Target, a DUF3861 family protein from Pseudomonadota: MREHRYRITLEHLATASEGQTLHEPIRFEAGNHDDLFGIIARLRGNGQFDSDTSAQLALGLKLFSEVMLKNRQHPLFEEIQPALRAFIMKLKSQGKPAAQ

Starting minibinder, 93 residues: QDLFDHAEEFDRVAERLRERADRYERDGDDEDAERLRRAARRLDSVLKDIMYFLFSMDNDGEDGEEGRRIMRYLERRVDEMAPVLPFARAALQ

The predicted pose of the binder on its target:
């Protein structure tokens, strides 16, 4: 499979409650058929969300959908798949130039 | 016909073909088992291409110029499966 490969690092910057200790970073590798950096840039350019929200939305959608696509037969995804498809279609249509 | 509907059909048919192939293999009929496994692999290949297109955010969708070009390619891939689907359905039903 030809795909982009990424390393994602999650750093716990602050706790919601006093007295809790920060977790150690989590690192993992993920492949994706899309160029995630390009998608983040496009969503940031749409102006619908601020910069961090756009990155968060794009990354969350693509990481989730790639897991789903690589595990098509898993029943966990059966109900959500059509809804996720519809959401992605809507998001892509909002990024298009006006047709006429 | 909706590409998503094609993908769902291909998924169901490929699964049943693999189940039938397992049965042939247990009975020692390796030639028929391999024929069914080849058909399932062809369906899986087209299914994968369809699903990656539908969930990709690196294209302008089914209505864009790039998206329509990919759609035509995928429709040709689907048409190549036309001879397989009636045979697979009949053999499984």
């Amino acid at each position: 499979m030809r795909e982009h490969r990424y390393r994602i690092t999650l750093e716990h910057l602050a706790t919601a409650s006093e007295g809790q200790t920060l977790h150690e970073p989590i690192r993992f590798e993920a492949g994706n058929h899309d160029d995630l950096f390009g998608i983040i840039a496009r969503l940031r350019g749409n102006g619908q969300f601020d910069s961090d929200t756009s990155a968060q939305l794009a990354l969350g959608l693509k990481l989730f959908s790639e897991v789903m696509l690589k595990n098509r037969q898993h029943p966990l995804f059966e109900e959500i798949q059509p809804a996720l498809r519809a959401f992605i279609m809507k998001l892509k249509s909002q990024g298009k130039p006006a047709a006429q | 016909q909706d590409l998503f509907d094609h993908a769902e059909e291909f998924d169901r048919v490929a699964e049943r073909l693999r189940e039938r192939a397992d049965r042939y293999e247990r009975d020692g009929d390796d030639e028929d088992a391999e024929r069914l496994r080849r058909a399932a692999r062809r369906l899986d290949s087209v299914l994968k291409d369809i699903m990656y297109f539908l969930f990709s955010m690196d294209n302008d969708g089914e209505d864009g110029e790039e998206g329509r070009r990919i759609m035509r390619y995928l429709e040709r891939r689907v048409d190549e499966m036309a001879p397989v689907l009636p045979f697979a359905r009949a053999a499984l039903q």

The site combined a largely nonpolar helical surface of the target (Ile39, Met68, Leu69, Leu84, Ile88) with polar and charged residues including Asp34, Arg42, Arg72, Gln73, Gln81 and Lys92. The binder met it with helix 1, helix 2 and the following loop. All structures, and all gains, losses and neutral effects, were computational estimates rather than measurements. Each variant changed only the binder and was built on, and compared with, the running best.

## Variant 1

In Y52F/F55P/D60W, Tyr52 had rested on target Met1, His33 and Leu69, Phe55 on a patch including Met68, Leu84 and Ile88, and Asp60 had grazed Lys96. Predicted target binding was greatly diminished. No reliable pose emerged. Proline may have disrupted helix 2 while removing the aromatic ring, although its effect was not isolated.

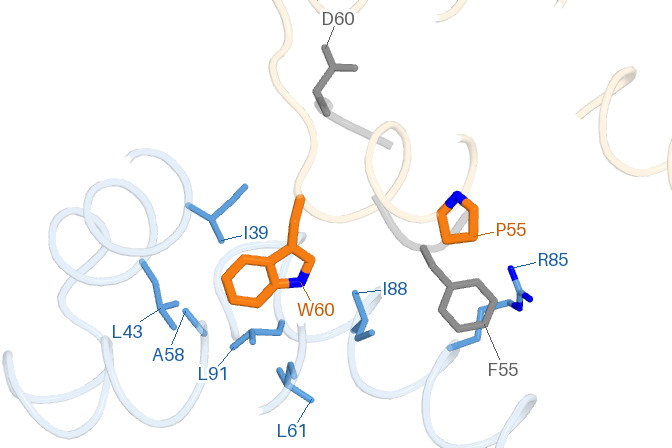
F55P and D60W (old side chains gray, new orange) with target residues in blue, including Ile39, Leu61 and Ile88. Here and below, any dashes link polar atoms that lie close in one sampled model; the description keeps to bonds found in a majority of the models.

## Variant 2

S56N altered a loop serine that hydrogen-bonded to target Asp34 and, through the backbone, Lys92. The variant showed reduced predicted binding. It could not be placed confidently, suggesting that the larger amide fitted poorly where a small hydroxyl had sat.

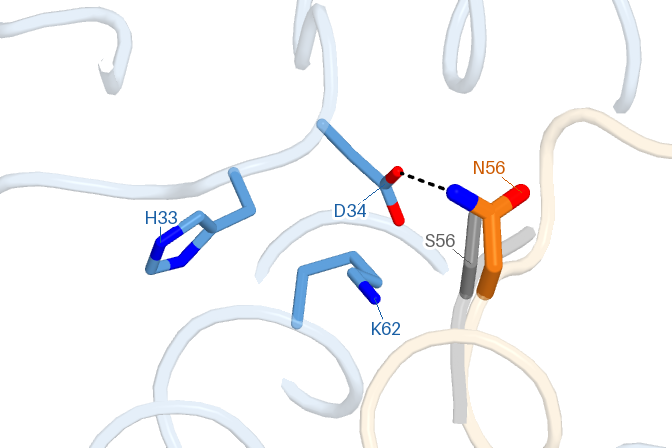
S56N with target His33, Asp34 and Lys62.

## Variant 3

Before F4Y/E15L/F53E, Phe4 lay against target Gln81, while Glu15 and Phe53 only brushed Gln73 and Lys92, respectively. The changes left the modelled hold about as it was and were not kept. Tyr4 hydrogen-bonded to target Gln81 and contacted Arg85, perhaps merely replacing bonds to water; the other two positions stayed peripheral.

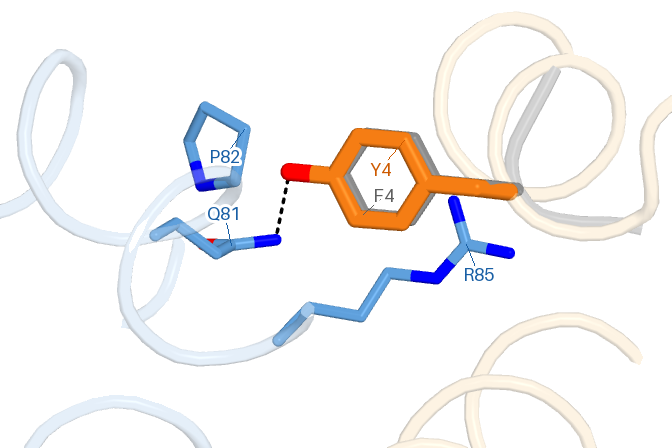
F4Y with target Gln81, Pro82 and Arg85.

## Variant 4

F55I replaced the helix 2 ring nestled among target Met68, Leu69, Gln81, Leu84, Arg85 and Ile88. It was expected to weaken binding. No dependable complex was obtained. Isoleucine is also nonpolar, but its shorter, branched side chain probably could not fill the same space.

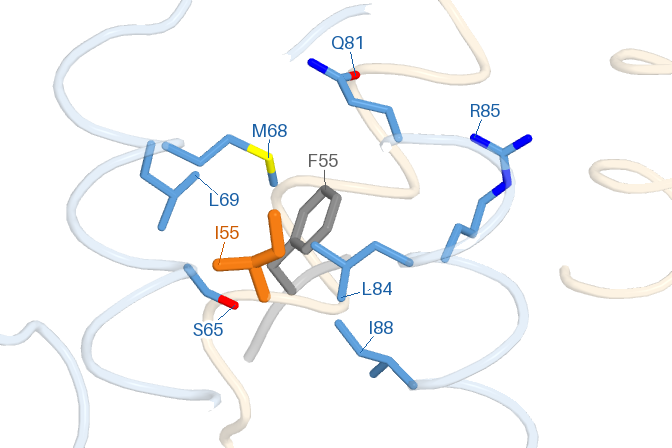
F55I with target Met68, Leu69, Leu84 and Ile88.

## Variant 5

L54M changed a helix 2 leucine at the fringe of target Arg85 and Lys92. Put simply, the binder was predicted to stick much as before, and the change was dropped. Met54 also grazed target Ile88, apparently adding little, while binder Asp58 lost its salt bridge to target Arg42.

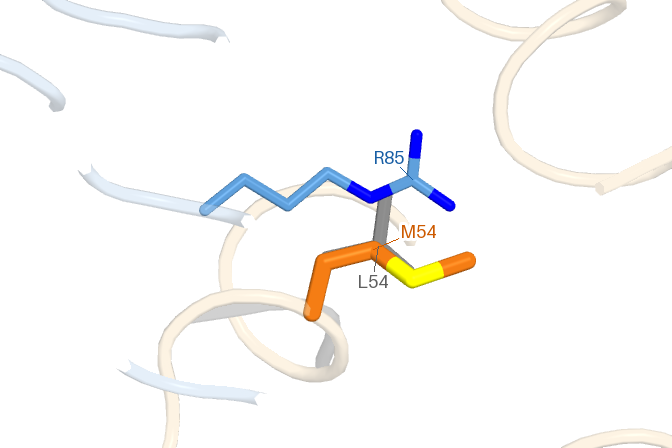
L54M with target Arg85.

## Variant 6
* * *
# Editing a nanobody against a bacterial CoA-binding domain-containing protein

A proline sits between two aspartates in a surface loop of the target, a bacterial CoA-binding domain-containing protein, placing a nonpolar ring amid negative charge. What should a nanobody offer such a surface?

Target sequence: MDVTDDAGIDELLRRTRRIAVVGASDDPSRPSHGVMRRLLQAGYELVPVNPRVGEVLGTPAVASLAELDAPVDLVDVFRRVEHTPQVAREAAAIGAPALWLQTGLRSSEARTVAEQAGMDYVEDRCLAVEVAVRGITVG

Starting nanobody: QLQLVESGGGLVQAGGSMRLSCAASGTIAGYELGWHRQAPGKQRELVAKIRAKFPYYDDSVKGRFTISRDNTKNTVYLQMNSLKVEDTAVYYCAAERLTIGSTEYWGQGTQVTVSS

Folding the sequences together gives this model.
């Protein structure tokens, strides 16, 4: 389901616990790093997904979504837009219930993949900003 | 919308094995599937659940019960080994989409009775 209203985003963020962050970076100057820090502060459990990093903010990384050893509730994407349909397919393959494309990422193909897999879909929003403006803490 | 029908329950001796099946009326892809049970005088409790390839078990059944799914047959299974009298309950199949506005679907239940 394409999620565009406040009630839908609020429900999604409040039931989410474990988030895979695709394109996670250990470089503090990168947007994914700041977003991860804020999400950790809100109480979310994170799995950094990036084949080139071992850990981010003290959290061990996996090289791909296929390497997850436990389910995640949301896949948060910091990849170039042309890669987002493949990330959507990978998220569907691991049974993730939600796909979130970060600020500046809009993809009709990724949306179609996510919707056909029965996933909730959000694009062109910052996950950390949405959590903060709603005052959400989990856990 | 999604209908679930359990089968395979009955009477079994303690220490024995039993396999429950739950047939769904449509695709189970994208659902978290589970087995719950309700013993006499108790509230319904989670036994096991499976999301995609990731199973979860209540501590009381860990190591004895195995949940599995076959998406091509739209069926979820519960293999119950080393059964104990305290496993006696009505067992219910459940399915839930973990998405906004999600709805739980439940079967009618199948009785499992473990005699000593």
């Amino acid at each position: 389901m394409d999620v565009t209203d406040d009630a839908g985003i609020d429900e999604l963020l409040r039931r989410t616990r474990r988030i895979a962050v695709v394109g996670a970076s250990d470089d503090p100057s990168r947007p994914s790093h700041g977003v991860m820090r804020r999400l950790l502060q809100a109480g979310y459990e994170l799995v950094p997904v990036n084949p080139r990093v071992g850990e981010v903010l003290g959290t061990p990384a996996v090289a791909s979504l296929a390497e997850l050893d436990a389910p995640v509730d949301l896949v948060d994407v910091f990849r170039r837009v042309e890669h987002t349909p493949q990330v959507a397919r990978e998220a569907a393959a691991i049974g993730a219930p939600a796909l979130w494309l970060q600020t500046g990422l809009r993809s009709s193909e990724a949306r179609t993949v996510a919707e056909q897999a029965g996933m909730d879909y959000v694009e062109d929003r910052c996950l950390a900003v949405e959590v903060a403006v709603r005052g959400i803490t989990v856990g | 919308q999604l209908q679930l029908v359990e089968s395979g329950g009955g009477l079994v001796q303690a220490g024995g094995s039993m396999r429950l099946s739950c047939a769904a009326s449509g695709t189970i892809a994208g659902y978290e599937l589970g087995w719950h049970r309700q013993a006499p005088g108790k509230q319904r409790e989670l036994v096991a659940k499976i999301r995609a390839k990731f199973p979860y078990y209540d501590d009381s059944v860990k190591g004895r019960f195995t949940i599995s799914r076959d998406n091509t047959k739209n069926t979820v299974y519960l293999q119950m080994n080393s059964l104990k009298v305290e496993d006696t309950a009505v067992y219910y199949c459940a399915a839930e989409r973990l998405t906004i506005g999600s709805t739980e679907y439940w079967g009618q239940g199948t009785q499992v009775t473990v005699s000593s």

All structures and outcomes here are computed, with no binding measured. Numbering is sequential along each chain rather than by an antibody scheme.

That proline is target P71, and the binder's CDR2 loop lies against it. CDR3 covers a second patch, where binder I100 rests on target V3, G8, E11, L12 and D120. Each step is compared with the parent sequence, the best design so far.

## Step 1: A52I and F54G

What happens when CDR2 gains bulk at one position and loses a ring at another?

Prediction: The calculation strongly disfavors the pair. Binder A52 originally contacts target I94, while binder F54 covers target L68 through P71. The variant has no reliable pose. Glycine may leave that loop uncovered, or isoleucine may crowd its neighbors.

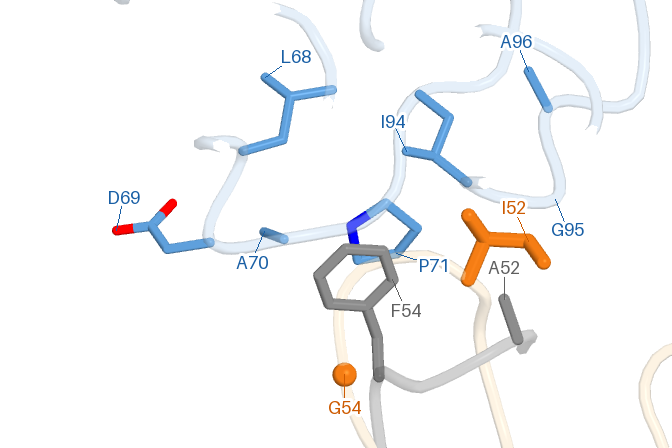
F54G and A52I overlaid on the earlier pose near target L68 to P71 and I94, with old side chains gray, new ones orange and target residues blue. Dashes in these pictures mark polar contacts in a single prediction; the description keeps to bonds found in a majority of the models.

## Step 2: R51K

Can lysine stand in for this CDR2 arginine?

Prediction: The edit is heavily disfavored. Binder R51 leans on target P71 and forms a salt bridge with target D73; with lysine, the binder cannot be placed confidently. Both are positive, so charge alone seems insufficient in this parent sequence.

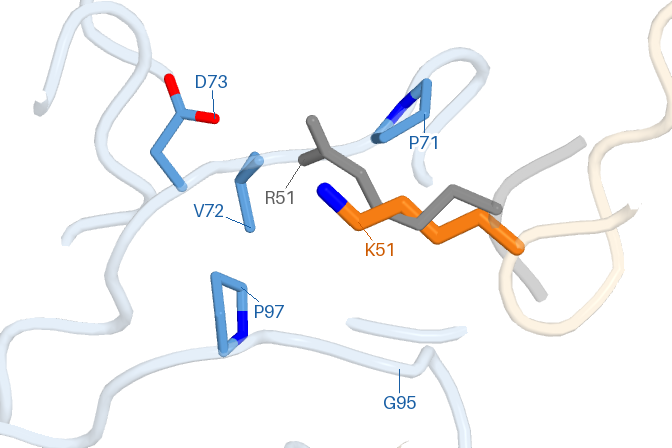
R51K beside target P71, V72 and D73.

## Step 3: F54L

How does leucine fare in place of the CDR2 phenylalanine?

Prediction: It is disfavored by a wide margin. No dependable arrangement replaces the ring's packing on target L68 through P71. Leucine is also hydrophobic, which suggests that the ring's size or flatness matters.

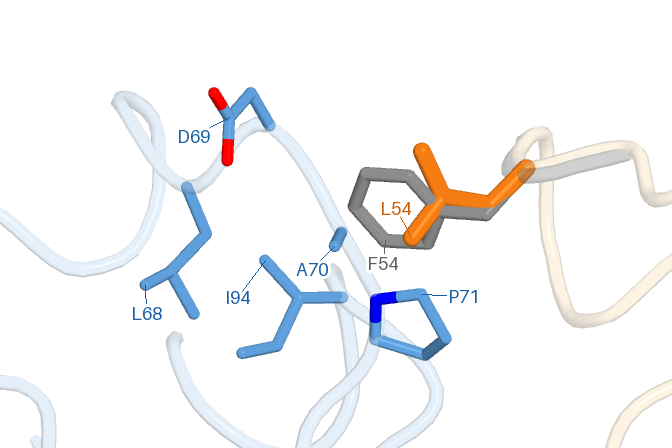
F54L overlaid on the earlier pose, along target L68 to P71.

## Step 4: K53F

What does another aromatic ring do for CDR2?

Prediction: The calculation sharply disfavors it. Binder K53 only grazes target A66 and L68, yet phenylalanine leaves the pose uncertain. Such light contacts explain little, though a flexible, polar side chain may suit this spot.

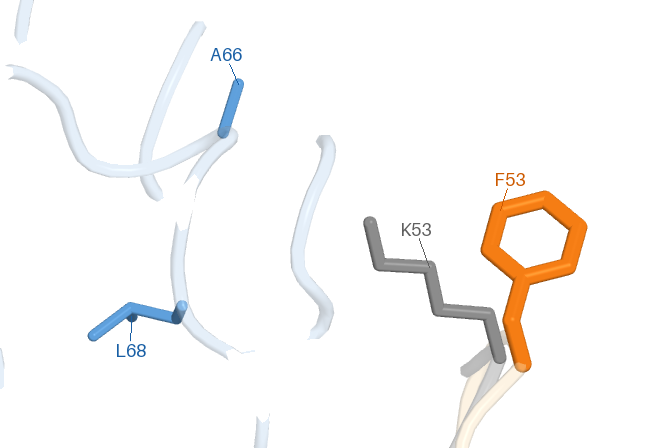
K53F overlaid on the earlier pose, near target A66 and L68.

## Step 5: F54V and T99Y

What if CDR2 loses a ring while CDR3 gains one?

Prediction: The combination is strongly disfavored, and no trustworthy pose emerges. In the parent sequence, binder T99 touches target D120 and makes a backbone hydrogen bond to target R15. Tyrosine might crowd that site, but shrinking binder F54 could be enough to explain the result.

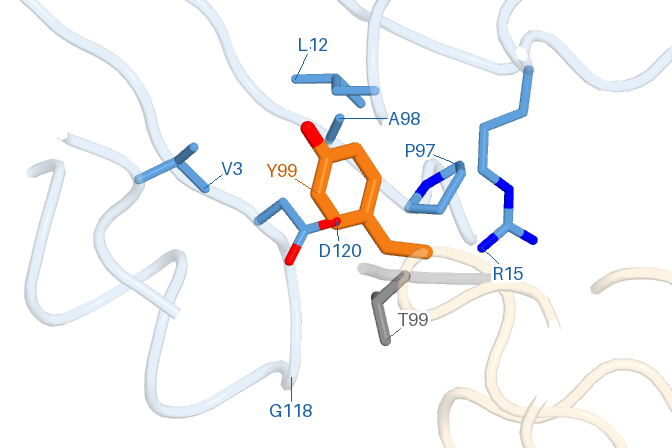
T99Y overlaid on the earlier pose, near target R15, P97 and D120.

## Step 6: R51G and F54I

■ **WHAT THIS TASK INVOLVES**
Look above for the line that contains "Target, a DUF3861". Starting there, transcribe every line exactly until you have copied the line that contains "The predicted pose".

■ **EXERCISE SOLUTION**
Target, a DUF3861 family protein from Pseudomonadota: MREHRYRITLEHLATASEGQTLHEPIRFEAGNHDDLFGIIARLRGNGQFDSDTSAQLALGLKLFSEVMLKNRQHPLFEEIQPALRAFIMKLKSQGKPAAQ

Starting minibinder, 93 residues: QDLFDHAEEFDRVAERLRERADRYERDGDDEDAERLRRAARRLDSVLKDIMYFLFSMDNDGEDGEEGRRIMRYLERRVDEMAPVLPFARAALQ

The predicted pose of the binder on its target:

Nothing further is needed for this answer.